> [DATA EXTRACTS]:

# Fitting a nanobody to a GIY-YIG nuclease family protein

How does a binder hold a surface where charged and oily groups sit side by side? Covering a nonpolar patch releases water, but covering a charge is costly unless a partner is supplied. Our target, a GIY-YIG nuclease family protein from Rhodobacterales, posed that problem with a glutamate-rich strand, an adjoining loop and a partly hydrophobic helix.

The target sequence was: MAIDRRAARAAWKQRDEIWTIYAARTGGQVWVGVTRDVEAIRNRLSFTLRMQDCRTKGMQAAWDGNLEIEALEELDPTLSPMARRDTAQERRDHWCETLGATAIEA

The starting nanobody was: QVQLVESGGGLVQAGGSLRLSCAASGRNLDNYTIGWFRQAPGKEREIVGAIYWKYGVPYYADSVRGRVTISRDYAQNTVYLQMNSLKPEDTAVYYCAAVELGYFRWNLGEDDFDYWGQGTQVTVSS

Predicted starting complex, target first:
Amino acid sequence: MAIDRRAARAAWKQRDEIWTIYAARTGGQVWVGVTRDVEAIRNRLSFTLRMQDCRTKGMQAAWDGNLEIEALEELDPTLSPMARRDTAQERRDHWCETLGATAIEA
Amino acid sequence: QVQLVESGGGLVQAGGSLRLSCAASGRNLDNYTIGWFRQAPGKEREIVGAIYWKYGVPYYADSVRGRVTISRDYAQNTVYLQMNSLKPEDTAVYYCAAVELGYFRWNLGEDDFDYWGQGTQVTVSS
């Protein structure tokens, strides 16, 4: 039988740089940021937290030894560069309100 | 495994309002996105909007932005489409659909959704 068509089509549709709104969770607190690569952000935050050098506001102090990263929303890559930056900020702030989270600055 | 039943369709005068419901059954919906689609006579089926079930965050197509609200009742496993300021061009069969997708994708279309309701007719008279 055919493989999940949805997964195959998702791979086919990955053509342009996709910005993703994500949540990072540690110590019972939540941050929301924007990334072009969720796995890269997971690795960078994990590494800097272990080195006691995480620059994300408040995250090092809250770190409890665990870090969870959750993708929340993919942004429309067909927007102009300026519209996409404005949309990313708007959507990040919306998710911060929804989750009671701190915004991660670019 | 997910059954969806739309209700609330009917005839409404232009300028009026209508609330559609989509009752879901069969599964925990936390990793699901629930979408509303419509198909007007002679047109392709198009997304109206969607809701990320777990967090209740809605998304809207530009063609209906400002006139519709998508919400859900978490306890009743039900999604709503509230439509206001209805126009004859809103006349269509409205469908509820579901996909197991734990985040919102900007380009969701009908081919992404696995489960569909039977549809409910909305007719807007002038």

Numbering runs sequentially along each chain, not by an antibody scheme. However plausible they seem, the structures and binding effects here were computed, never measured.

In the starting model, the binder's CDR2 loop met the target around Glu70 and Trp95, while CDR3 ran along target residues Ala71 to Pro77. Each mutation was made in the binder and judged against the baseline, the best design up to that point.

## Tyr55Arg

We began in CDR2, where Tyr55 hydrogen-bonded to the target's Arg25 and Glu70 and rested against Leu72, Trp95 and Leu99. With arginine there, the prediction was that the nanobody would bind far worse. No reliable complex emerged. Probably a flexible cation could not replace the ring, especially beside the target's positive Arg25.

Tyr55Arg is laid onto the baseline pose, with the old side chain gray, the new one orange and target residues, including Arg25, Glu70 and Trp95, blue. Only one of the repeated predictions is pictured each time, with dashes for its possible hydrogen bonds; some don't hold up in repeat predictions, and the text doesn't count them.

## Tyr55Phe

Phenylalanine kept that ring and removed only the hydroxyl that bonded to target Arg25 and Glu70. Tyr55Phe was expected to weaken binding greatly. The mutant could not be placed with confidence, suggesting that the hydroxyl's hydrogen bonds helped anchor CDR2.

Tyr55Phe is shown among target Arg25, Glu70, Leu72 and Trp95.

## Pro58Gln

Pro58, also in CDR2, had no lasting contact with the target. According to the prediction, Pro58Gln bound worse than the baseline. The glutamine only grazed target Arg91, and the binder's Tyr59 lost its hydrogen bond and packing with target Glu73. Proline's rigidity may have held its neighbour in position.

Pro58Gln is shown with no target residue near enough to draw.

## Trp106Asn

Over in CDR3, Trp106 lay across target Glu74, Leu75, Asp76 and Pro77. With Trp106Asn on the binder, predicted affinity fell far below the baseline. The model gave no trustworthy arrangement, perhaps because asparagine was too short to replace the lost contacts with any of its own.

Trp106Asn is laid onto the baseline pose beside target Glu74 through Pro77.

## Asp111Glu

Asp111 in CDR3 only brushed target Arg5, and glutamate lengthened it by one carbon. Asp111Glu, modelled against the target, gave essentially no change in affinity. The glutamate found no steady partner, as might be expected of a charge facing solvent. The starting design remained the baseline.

> [ACTIVITY]:
The answer must be every line from the records above that contains the word "MAIDRRAARAAWKQRDEIWTIYAARTGGQVWVGVTRDVEAIRNRLSFTLRMQDCRTKGMQAAWDGNLEIEALEELDPTLSPMARRDTAQERRDHWCETLGATAIEA", copied out.

> [ANSWER BOX]:
The target sequence was: MAIDRRAARAAWKQRDEIWTIYAARTGGQVWVGVTRDVEAIRNRLSFTLRMQDCRTKGMQAAWDGNLEIEALEELDPTLSPMARRDTAQERRDHWCETLGATAIEA
Amino acid sequence: MAIDRRAARAAWKQRDEIWTIYAARTGGQVWVGVTRDVEAIRNRLSFTLRMQDCRTKGMQAAWDGNLEIEALEELDPTLSPMARRDTAQERRDHWCETLGATAIEA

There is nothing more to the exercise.